* _WHAT YOU NEED TO DO_:
Report each line of the entries below that includes "replaced".

[Saved data entries]
──────────────────────────────

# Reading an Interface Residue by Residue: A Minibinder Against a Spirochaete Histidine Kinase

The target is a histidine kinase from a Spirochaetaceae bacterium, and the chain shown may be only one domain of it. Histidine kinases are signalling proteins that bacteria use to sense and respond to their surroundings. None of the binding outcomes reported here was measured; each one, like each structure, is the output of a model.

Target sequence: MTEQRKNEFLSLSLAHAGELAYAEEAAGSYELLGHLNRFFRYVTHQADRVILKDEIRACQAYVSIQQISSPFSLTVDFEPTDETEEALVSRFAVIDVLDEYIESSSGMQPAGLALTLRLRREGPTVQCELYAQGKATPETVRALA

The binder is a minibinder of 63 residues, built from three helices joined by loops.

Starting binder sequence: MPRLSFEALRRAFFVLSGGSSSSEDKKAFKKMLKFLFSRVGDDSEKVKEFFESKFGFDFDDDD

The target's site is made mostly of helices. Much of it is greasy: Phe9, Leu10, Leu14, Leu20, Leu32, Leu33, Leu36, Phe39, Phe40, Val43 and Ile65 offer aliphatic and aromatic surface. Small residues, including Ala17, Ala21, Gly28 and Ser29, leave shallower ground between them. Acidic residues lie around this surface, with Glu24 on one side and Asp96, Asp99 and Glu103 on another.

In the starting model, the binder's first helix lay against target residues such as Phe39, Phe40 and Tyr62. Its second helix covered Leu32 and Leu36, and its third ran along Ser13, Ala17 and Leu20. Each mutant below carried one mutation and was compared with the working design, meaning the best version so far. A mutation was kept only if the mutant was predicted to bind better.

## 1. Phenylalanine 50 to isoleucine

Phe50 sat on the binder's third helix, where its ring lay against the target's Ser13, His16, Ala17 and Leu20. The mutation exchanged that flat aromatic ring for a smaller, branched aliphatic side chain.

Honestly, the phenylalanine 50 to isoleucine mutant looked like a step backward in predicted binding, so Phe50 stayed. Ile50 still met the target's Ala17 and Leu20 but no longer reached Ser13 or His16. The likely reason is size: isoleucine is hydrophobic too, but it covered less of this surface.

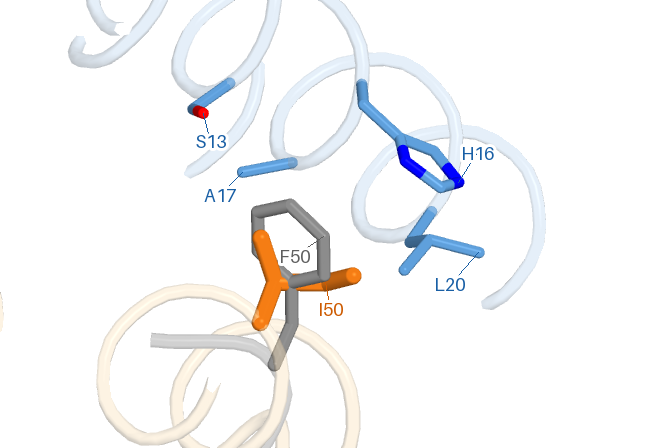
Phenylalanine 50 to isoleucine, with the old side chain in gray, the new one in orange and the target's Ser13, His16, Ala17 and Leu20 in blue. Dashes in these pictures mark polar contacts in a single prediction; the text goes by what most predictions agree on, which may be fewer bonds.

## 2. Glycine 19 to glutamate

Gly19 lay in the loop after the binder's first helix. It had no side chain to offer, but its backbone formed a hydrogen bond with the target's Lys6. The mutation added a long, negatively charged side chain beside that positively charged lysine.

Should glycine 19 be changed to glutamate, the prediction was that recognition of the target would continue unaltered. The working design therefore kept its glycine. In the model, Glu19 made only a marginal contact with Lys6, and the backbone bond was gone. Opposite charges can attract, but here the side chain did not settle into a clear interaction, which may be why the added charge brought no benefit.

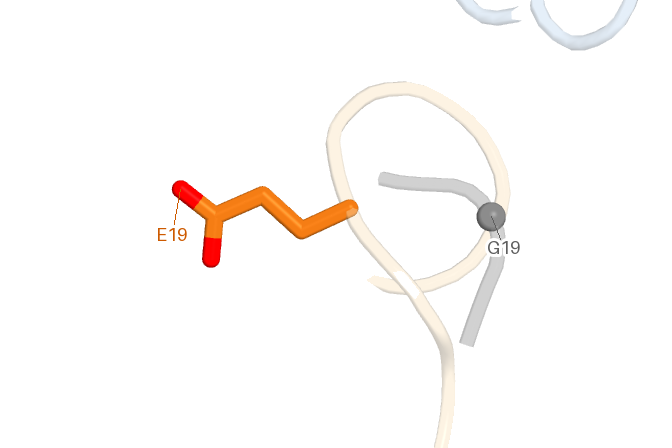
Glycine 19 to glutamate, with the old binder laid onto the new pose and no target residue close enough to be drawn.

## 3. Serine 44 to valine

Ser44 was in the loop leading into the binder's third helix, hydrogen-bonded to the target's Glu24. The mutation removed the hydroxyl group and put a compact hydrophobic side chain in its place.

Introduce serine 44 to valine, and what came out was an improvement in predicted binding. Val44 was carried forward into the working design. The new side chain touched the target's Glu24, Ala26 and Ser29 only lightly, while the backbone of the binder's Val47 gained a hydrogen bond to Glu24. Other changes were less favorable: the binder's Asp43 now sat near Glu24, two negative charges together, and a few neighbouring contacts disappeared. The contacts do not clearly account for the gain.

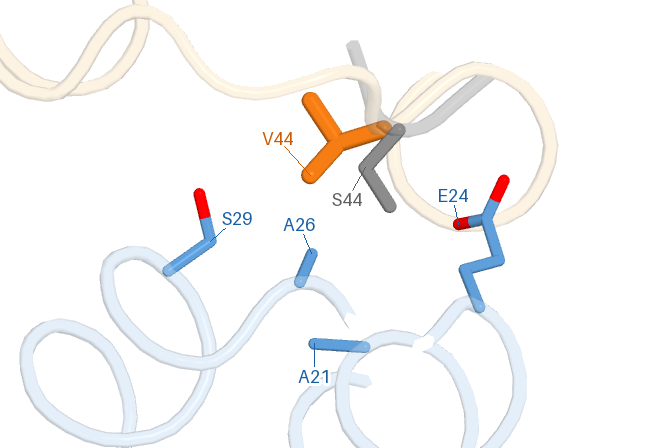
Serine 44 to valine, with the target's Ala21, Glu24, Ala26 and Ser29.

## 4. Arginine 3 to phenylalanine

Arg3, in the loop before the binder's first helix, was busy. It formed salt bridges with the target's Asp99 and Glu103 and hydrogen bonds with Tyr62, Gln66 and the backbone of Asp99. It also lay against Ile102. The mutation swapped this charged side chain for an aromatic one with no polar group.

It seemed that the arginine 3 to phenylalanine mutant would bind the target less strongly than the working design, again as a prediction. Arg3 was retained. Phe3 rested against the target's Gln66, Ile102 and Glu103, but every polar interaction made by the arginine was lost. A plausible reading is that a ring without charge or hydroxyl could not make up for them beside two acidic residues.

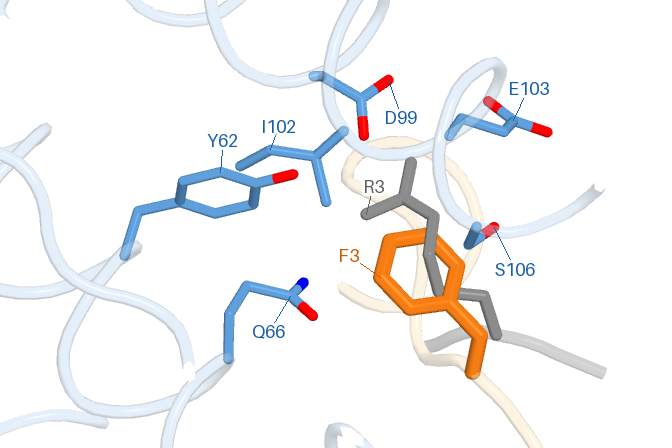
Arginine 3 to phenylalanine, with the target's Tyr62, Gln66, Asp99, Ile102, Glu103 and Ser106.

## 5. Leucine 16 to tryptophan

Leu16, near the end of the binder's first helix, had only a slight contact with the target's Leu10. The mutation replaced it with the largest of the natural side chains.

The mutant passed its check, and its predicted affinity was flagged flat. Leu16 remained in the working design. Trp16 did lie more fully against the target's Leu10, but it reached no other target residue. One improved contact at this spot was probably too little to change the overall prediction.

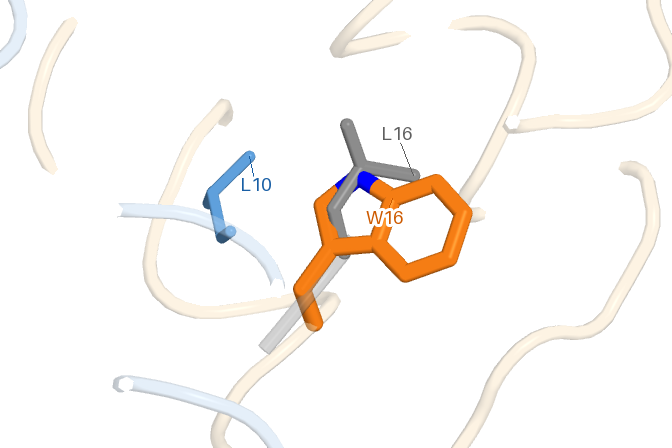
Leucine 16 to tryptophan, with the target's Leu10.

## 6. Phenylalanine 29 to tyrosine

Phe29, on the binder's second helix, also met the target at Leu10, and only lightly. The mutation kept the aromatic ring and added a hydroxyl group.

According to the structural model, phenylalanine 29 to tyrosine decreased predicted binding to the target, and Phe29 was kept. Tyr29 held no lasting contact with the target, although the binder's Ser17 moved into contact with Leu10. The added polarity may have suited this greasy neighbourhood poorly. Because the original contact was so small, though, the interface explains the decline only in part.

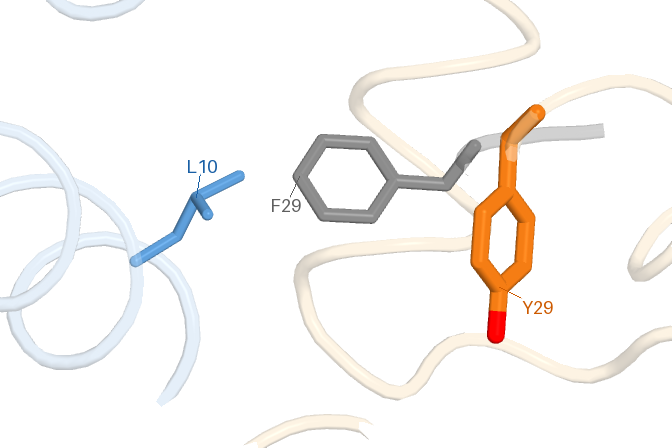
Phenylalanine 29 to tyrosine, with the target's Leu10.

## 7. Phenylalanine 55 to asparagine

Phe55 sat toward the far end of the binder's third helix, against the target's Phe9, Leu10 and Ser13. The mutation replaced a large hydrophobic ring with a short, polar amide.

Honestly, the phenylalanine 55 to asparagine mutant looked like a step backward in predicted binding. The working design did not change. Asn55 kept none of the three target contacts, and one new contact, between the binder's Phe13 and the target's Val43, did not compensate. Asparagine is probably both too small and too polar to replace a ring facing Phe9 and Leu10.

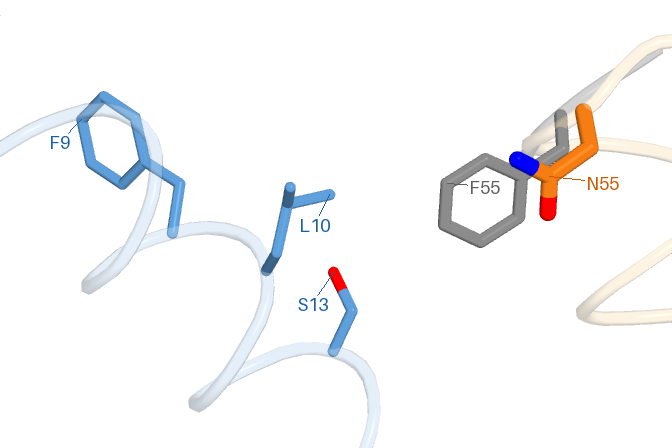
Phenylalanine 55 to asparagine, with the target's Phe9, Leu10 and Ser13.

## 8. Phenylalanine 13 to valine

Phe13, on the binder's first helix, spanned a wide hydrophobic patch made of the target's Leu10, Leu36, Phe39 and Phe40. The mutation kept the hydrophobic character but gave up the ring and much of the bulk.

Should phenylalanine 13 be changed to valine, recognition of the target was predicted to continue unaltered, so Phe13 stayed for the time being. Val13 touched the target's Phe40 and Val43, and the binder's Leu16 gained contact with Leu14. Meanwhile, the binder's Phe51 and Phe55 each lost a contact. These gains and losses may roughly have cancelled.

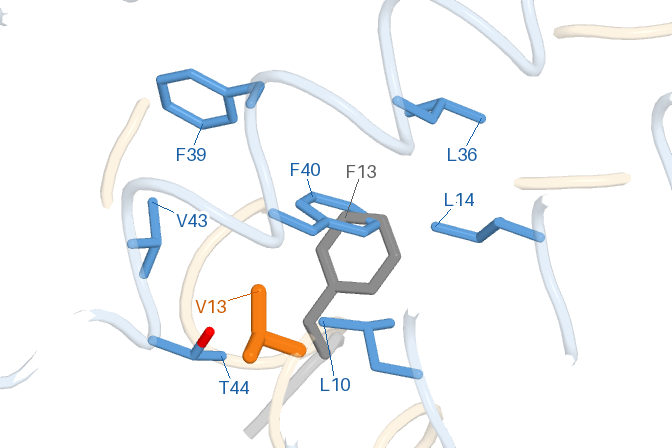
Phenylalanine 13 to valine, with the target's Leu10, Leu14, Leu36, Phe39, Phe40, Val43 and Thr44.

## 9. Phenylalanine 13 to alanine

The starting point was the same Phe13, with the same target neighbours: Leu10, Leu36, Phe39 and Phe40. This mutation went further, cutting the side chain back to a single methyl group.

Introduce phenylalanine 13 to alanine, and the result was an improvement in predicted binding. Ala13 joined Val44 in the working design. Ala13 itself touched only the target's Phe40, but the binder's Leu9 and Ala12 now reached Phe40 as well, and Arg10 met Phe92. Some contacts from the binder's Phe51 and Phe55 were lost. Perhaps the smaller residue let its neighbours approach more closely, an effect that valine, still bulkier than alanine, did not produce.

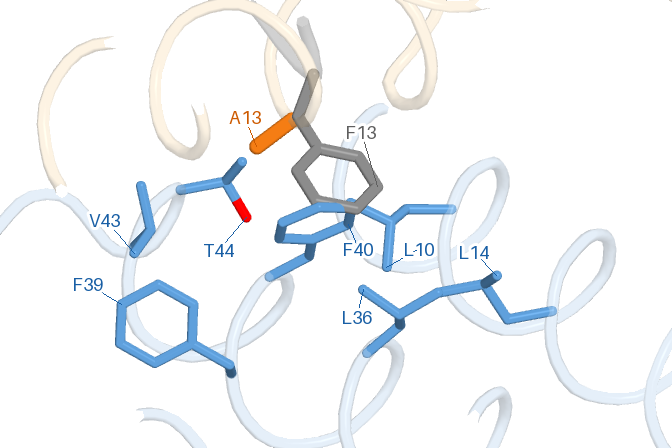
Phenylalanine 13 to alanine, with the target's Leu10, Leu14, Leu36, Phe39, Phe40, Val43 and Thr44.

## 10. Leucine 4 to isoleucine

──────────────────────────────

* _ANSWER BELOW_:
Leu16, near the end of the binder's first helix, had only a slight contact with the target's Leu10. The mutation replaced it with the largest of the natural side chains.
Phe55 sat toward the far end of the binder's third helix, against the target's Phe9, Leu10 and Ser13. The mutation replaced a large hydrophobic ring with a short, polar amide.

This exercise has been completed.